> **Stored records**
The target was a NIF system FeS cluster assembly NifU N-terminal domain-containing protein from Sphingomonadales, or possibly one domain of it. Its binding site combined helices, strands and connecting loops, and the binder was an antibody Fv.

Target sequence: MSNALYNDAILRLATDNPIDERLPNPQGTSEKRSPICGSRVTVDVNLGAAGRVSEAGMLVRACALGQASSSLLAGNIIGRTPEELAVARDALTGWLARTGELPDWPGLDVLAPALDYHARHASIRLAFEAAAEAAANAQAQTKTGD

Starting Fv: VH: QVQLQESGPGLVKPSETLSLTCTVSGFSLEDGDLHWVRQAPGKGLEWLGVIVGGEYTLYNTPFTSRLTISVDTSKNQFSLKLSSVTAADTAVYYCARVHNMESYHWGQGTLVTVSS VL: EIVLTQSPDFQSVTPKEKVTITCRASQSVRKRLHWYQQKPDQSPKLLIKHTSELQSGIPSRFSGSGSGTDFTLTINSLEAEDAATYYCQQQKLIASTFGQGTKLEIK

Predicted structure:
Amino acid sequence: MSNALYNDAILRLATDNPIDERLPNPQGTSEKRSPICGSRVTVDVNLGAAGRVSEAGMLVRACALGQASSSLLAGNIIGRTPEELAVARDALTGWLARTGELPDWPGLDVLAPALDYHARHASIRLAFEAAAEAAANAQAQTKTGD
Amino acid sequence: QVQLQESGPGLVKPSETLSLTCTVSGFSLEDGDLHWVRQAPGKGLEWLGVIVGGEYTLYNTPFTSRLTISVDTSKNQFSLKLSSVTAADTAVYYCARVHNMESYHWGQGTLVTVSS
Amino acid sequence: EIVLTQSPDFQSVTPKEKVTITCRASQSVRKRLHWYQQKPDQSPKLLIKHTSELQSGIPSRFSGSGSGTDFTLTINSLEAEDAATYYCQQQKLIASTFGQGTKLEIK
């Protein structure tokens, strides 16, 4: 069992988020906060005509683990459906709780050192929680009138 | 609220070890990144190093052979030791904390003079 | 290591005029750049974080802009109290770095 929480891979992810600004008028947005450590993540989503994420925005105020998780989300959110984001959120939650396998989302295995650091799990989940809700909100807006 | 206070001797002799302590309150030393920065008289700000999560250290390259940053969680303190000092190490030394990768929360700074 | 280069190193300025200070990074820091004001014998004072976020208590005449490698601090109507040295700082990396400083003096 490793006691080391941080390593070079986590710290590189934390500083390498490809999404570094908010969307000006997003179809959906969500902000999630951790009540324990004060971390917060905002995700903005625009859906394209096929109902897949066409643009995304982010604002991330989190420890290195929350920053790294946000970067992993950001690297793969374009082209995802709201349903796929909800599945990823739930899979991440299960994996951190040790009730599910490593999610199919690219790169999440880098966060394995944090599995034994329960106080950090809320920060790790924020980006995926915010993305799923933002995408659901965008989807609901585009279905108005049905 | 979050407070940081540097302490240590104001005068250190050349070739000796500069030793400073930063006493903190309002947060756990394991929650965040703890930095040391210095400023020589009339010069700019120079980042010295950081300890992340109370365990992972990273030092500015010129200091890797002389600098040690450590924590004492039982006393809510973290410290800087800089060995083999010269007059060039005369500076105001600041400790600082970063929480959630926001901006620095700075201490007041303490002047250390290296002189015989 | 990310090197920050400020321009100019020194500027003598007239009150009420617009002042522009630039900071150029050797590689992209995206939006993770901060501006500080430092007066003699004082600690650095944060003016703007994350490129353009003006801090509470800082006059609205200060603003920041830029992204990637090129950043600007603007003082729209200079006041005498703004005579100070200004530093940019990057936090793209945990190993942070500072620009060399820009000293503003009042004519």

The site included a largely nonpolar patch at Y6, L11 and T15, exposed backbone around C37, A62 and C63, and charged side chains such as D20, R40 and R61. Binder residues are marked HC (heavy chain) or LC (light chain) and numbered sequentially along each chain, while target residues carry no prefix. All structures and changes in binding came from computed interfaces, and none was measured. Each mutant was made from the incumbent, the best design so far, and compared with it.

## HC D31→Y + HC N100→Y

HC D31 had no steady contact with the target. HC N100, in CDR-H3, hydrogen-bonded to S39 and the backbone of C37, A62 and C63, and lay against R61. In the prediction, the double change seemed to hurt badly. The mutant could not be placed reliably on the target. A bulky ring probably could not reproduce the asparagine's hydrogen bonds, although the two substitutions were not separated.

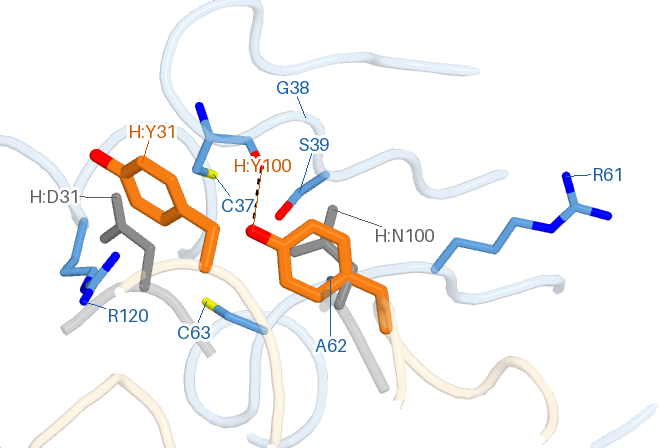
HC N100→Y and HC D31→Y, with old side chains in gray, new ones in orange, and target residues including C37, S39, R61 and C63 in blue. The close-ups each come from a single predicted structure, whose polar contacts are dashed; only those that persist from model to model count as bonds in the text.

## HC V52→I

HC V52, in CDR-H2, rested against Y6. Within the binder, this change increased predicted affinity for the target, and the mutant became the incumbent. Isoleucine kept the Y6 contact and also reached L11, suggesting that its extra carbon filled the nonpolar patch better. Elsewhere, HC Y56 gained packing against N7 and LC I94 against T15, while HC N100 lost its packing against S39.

> **TO DO**
Search the entries above for "side". Show every line that has it.

> **EXERCISE RESULT**
The site included a largely nonpolar patch at Y6, L11 and T15, exposed backbone around C37, A62 and C63, and charged side chains such as D20, R40 and R61. Binder residues are marked HC (heavy chain) or LC (light chain) and numbered sequentially along each chain, while target residues carry no prefix. All structures and changes in binding came from computed interfaces, and none was measured. Each mutant was made from the incumbent, the best design so far, and compared with it.
HC N100→Y and HC D31→Y, with old side chains in gray, new ones in orange, and target residues including C37, S39, R61 and C63 in blue. The close-ups each come from a single predicted structure, whose polar contacts are dashed; only those that persist from model to model count as bonds in the text.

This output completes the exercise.